The Creature as the Novel’s True Subject
Victor Frankenstein is one of literature’s most consistently unsympathetic protagonists — self-pitying, irresponsible, more concerned with his own suffering than with the being whose suffering he caused. But this is the novel’s design rather than its failure. Victor’s unsympatheticness is the measure of his crime. He created life, was horrified by it, ran away, and spent the rest of the novel bewailing his fate while the being he abandoned paid the full cost.
The Creature — who teaches himself to read, who observes a family for months learning what human connection looks and feels like before attempting it, who reaches out for connection and is beaten away, and who responds to rejection with escalating desperation rather than innate malevolence — is the novel’s genuine moral center. His extended testimony in the Alps, delivered directly to Frankenstein, is the voice of someone made conscious and then abandoned to consciousness without support, and it remains one of literature’s most devastating first-person arguments.

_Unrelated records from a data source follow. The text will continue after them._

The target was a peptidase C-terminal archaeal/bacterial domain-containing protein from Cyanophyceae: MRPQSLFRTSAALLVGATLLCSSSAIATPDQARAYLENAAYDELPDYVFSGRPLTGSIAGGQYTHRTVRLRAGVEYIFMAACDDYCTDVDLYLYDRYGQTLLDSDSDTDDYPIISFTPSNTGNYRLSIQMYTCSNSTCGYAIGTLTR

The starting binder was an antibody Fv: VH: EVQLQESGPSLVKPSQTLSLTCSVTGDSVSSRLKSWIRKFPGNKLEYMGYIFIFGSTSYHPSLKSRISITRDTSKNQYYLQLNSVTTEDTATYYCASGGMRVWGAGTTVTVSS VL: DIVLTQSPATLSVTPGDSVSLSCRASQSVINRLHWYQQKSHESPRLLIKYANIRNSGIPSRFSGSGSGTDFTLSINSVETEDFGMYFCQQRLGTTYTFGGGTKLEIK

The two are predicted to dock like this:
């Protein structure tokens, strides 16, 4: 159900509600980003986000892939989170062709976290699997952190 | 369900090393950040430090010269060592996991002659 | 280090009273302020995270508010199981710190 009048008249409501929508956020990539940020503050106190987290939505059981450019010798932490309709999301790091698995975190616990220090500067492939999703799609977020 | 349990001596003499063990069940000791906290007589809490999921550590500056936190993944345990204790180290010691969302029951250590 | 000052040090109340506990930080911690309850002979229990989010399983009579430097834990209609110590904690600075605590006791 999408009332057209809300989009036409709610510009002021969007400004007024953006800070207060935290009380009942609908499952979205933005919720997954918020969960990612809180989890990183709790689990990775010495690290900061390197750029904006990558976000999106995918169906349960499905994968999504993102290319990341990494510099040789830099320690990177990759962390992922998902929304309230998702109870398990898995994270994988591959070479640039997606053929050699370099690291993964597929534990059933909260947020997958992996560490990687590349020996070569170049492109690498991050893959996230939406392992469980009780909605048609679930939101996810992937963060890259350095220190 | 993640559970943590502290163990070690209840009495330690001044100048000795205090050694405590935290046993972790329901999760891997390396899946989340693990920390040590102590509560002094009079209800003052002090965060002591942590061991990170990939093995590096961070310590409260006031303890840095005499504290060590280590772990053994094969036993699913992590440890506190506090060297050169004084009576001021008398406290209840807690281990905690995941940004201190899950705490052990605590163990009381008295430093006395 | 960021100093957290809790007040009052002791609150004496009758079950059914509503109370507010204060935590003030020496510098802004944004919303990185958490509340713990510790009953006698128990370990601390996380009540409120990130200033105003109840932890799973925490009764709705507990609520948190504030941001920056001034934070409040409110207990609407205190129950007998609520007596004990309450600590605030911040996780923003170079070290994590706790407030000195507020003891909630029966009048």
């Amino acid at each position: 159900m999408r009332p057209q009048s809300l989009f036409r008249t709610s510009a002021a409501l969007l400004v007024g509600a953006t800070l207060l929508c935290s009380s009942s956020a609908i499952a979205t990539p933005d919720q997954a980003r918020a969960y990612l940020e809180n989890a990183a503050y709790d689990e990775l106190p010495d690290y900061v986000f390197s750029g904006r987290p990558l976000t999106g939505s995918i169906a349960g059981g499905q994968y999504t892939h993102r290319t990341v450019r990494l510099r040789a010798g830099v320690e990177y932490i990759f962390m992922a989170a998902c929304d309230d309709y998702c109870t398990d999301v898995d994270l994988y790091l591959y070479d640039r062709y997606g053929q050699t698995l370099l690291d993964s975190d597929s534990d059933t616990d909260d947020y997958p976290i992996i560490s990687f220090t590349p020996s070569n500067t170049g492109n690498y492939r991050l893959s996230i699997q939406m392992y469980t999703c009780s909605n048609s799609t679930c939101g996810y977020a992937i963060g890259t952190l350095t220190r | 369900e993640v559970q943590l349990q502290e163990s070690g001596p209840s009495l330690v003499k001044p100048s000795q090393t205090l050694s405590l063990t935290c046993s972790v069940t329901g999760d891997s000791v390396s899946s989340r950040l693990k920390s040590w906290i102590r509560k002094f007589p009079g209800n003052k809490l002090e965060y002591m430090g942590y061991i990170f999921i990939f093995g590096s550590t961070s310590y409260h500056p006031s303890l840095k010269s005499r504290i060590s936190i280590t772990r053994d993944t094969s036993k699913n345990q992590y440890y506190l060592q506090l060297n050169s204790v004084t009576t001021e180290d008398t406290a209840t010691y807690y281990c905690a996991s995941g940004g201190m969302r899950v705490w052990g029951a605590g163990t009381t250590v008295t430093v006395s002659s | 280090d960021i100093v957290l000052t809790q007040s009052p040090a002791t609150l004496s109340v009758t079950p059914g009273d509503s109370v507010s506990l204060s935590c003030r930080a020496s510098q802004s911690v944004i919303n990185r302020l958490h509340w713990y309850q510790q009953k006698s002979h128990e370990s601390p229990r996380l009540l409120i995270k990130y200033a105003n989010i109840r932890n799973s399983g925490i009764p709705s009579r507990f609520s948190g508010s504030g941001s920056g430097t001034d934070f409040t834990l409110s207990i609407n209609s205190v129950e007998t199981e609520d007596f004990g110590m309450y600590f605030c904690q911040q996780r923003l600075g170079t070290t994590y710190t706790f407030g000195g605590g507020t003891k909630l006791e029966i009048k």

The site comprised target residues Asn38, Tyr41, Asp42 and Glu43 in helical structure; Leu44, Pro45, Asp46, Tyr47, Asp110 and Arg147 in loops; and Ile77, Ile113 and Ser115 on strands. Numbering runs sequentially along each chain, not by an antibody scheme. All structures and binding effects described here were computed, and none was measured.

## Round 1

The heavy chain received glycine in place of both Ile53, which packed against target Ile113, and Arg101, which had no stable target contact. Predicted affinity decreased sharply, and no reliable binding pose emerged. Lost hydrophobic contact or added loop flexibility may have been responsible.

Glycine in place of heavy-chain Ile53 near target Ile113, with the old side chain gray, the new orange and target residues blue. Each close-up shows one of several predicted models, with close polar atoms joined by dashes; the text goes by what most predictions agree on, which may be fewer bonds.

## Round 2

The Questions Frankenstein Is Still Asking
The ethical questions Shelley posed in 1818 have not been resolved in the intervening two centuries; they have intensified. What does a creator owe the created? What moral responsibilities does the scientist bear for what their science produces? What are the consequences of ambition pursued without ethical constraint? These questions, live at the beginning of the Industrial Revolution, are more urgently live now — in the context of artificial intelligence, genetic engineering, and the broad front of technologies whose consequences exceed their creators’ foresight — than they were when Shelley wrote them. This is what it means to invent a genre: to pose questions that remain open long enough to organize the thinking of every generation that follows.
The Ghost-Story Wager
Frankenstein; or, The Modern Prometheus (1818) grew out of the famous ghost-story contest at the Villa Diodati on Lake Geneva in the summer of 1816, where the eighteen-year-old Mary Godwin, Percy Shelley, Byron and John Polidori challenged one another to write a tale of terror. Published anonymously two years later, the novel’s frame narrative and its central confrontation between Victor Frankenstein and the creature he abandons established a template for science fiction and a permanent myth about the responsibilities of the maker toward the made.
Frequently Asked Questions
What is "Frankenstein" about?
Victor Frankenstein creates life from dead matter and then abandons his creation. Shelley's 1818 novel, written when she was 18, invented science fiction as a genre and remains the most philosophically profound horror novel ever written: a meditation on creation, abandonment, and what it means to be human.
What are the key takeaways from "Frankenstein"?
The creator bears full moral responsibility for the created — Victor's abandonment is the novel's true crime Rejection and isolation produce the monster that love and acceptance would have prevented Scientific ambition without ethical constraint is the novel's central and most enduring warning The Creature's self-education through reading is a profound commentary on how human beings construct identity
Is "Frankenstein" worth reading?
Written at eighteen and still unsurpassed — Frankenstein invented science fiction, asked questions that AI ethics is still answering, and gave literature one of its most heartbreaking figures in the abandoned Creature.